Former COP President Alok Sharma earns £330,000 a year from two roles advising a Swedish bank and a private equity firm on “geopolitical and economic trends”, while backbencher John Redwood offers advice to investment firm Charles Stanley and EPIC Private Equity in roles worth £226,748 a year. Javid, Lewis and Sharma did not respond to requests for comment.
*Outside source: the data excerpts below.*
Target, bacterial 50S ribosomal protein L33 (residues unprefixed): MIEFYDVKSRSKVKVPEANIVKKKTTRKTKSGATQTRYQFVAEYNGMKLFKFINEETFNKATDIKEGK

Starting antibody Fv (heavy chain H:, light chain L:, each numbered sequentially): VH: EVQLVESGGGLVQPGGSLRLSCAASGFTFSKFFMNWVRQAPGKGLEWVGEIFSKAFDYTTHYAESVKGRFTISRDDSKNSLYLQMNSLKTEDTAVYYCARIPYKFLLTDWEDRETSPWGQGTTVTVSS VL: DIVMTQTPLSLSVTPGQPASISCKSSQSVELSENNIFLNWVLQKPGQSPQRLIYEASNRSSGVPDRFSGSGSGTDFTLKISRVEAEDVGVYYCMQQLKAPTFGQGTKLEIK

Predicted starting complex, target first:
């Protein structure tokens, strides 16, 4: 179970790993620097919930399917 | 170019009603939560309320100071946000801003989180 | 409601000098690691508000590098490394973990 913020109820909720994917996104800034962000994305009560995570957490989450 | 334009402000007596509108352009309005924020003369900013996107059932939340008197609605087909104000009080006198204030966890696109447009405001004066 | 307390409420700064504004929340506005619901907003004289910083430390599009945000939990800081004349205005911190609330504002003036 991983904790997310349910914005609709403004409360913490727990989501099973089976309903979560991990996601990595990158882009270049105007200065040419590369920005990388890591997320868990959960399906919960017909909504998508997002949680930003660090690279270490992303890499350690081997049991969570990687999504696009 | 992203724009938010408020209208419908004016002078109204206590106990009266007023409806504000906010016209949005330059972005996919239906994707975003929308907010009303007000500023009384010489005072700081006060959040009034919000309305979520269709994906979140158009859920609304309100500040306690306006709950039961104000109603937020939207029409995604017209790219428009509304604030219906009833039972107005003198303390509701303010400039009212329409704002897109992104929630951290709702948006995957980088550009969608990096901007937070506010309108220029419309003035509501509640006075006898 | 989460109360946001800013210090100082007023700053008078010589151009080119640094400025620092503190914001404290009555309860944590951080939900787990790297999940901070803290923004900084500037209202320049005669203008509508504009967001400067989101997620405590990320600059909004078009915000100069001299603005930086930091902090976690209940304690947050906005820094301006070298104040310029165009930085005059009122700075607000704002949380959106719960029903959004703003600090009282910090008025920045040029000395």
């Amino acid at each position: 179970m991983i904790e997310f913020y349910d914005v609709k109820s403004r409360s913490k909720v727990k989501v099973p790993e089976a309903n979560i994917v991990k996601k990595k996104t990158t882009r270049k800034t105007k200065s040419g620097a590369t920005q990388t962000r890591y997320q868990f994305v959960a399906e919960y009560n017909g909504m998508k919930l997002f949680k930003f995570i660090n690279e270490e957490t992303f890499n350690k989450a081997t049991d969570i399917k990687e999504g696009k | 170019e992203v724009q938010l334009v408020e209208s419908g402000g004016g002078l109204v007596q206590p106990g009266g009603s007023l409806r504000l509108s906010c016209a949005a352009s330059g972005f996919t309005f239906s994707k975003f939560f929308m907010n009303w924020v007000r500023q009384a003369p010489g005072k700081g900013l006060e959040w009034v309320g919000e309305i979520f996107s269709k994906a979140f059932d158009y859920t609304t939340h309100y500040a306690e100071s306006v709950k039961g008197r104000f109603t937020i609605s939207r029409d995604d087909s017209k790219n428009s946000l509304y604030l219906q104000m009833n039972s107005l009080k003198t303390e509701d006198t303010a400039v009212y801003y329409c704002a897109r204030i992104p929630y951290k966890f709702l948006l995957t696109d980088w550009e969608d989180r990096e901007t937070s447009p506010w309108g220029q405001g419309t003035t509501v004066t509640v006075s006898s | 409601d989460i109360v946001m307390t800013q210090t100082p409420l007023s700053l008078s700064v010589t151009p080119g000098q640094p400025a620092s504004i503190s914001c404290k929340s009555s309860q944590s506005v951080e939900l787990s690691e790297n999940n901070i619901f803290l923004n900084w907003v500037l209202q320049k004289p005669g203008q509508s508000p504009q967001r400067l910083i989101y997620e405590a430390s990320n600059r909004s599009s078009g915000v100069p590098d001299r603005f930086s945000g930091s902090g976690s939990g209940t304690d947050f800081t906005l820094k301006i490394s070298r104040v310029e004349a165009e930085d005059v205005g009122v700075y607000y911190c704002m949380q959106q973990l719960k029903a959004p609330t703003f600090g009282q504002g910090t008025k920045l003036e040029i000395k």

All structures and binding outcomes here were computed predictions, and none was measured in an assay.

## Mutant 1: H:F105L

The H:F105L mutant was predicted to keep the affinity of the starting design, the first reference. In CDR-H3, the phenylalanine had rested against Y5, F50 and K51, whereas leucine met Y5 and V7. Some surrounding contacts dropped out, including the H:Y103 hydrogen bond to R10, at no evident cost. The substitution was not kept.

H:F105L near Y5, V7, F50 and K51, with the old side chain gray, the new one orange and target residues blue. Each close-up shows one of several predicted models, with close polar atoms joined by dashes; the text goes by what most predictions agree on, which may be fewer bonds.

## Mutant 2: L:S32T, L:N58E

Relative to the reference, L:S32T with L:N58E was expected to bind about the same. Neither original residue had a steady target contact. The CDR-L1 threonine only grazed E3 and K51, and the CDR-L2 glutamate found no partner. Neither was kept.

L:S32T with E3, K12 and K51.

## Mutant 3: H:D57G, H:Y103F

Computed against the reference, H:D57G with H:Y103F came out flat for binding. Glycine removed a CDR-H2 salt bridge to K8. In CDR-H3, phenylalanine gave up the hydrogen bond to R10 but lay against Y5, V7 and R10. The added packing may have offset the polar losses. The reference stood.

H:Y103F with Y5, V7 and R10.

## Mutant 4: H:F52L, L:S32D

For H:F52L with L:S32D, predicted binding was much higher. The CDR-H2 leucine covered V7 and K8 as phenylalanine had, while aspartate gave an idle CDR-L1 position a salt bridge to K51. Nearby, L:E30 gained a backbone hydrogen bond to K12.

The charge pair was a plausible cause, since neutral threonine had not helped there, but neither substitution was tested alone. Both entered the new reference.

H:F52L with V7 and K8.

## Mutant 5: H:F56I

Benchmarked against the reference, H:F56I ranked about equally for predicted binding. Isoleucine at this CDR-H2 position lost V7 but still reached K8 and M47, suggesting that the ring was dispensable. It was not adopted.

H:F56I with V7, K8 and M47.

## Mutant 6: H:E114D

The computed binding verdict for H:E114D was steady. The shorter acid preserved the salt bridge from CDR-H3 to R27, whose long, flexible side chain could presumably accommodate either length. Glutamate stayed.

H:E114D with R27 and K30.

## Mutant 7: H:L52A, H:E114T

Redwood told PoliticsHome he does not offer advice on UK matters to the firms in question, and was not aware of the firms ever making donations or lobbying Westminster.

Baroness Natalie Bennett, a Green Party peer who has been a vocal proponent for tighter rules around MPs’s second jobs, told PoliticsHome the research “starkly sets out how we get the politics a few people, and industries, pay for”. She added that stopping excess influence from certain industries “acting in the interests of the few, not the public good” was “essential to start to restore voters' trust in politics and politicians”, and called on parliament to reform the rules around donations and lobbying.

George Havenhand, senior legal researcher at Spotlight on Corruption, told PoliticsHome: “Much tougher rules on MPs’ outside interests – and robust, transparent safeguards to avoid donors exerting undue influence over politicians and government – would help to level the uneven playing field.”